=== TASK INPUTS ===
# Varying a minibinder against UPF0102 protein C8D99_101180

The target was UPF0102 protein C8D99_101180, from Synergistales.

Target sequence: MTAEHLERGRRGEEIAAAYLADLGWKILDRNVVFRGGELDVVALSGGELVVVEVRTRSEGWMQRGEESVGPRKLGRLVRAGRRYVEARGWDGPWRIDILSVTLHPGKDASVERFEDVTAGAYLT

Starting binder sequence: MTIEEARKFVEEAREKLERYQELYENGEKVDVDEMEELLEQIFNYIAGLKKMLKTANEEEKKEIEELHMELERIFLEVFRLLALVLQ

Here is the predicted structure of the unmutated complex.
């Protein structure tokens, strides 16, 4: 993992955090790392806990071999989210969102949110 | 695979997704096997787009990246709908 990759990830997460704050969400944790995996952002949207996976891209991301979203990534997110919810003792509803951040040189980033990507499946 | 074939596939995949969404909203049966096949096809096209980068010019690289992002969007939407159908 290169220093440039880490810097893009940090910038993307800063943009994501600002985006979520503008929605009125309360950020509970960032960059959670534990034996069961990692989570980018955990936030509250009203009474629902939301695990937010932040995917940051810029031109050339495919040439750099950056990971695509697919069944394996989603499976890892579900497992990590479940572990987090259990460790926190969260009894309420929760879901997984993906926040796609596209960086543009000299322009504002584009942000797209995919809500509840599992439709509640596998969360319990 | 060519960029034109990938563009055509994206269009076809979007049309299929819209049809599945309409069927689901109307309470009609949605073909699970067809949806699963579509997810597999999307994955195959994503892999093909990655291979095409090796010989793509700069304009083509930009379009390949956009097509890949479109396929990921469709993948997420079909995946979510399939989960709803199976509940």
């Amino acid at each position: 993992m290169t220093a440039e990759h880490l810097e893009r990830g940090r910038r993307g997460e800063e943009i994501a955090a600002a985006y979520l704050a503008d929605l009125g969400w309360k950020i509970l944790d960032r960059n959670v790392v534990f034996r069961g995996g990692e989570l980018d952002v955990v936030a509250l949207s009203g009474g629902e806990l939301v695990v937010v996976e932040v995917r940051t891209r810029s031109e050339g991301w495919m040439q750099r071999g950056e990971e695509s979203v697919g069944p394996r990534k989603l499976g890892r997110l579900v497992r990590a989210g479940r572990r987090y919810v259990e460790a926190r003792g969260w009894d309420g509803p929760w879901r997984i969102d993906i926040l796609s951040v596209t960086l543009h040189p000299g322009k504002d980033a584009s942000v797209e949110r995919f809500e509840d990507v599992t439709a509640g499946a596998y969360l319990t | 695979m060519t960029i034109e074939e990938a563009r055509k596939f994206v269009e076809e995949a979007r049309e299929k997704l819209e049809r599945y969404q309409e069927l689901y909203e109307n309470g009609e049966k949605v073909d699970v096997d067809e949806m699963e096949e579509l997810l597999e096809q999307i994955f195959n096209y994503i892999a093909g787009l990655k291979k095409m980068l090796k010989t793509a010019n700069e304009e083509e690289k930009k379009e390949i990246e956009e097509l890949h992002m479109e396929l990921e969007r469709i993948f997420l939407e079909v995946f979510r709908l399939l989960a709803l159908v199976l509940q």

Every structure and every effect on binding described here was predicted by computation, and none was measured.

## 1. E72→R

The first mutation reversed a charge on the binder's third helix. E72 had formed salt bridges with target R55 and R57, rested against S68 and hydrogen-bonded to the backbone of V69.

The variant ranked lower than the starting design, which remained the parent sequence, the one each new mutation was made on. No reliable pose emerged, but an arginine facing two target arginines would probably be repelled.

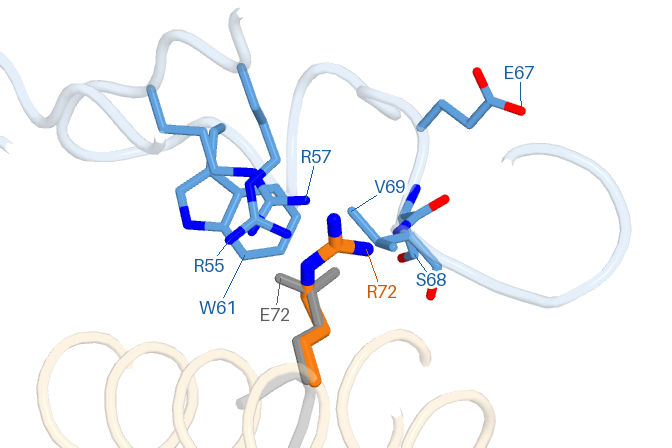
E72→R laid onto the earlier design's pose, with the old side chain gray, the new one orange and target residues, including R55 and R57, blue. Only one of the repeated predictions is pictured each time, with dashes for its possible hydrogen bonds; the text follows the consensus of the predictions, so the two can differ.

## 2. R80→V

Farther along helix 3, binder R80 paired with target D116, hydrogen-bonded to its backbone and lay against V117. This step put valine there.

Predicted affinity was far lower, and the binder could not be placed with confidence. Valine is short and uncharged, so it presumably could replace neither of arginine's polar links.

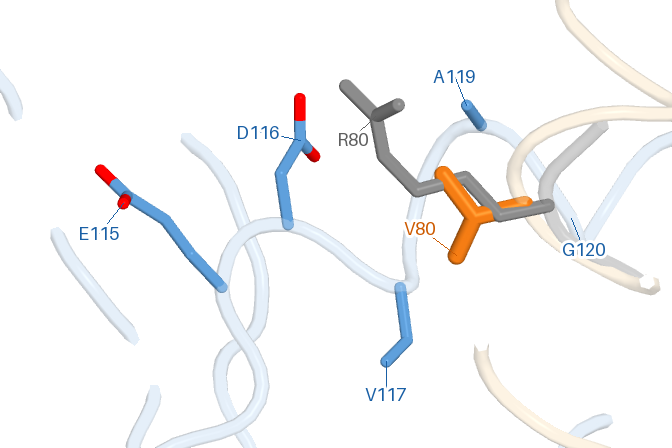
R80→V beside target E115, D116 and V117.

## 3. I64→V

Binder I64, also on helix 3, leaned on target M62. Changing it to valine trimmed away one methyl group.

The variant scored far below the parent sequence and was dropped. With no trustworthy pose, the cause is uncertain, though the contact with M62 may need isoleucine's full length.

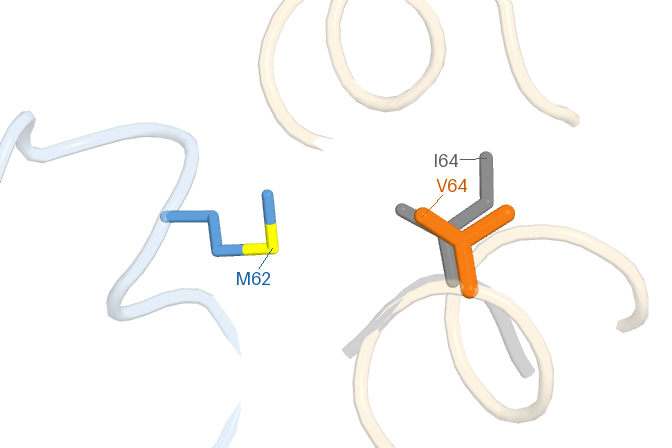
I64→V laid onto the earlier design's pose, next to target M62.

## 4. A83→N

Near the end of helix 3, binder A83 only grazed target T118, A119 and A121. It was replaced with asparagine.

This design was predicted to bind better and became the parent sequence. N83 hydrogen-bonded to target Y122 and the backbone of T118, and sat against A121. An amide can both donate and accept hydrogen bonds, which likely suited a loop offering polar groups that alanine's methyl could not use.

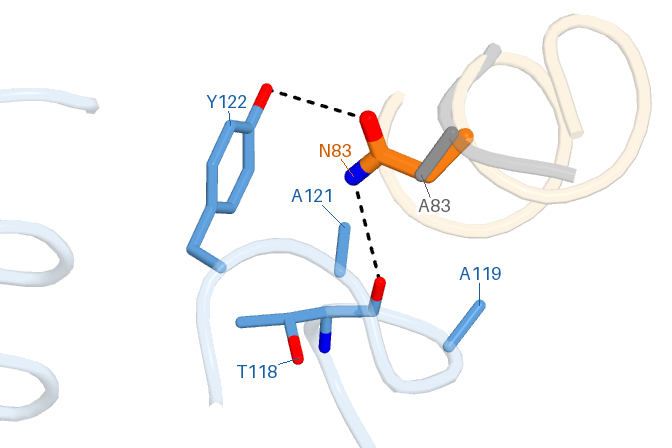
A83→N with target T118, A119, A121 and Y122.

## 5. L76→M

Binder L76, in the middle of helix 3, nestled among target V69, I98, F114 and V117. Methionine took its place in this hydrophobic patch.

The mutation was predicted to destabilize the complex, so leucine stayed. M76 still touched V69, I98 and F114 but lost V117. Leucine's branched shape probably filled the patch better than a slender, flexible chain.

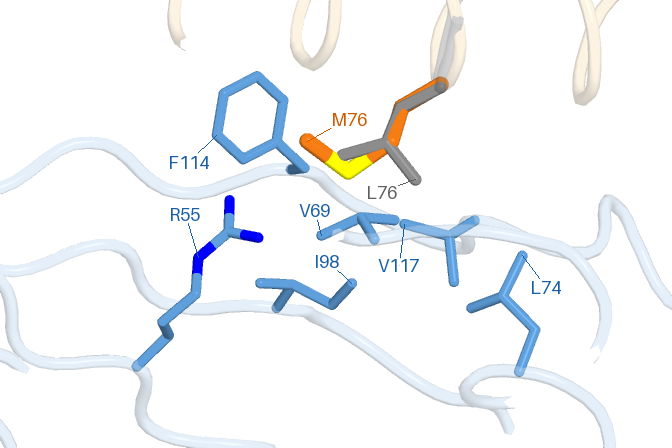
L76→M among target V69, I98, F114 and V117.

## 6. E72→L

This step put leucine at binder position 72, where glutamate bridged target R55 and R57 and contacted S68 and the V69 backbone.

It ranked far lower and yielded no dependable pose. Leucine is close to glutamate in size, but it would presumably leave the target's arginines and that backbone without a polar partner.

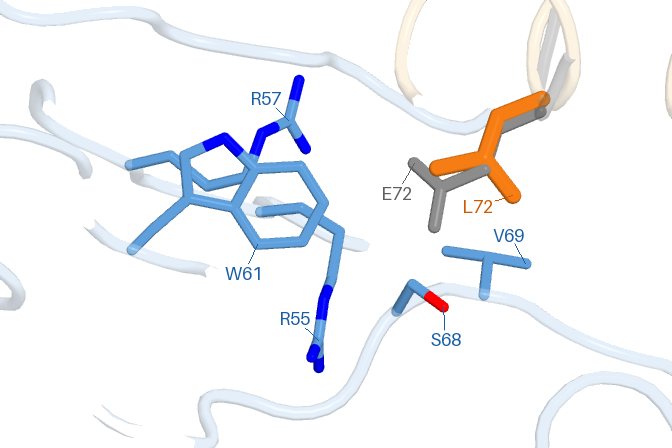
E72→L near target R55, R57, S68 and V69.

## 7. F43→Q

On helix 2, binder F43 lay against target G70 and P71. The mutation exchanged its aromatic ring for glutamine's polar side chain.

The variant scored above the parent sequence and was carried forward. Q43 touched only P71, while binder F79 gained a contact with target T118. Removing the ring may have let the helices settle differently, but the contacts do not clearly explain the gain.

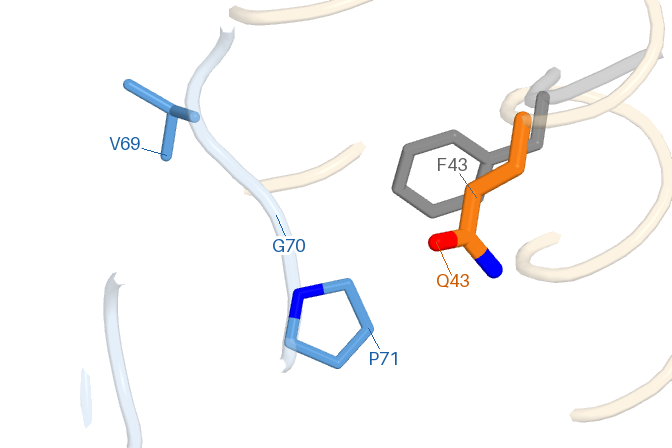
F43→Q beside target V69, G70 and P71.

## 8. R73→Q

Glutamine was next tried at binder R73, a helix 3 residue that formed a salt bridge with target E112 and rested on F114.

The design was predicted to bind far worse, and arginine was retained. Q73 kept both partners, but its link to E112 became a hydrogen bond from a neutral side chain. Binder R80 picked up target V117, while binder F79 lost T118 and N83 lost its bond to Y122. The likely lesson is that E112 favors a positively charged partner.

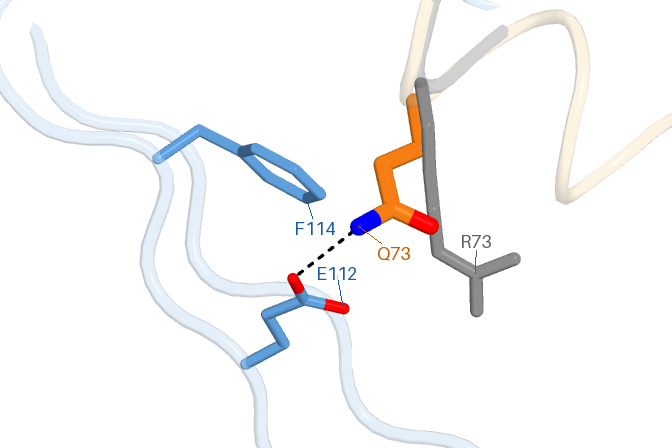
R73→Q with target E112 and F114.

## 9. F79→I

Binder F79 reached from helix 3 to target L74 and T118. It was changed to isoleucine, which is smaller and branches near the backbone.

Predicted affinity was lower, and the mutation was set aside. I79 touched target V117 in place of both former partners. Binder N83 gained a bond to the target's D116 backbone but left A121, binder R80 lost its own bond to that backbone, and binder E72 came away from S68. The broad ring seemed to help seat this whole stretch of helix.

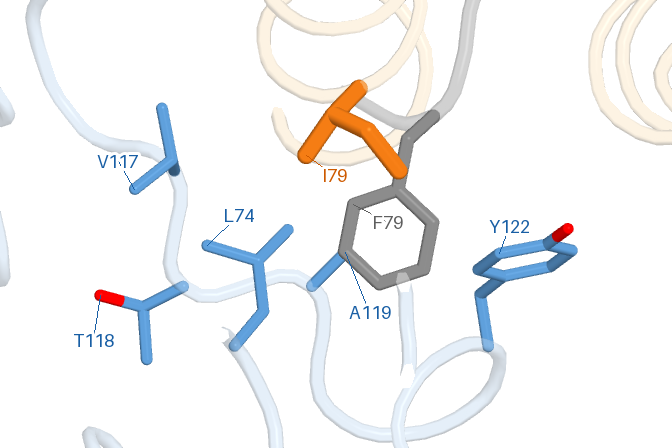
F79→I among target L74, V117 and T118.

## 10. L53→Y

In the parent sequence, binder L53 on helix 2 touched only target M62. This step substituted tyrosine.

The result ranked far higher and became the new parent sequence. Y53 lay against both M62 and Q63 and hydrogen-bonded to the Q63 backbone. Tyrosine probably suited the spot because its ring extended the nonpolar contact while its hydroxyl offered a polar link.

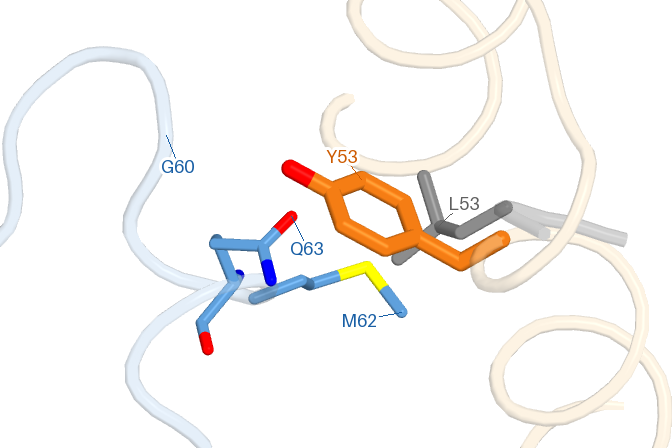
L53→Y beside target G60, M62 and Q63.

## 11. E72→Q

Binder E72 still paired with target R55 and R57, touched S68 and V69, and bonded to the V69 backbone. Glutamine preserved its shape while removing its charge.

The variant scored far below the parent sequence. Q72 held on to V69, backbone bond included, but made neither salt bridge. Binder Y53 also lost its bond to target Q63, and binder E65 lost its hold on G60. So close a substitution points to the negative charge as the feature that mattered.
===
All lines in the listing above between the line with "## 3. I64→V" and the line with "Binder I64, also", inclusive, should be set down exactly, and no line outside that range.

## 3. I64→V

Binder I64, also on helix 3, leaned on target M62. Changing it to valine trimmed away one methyl group.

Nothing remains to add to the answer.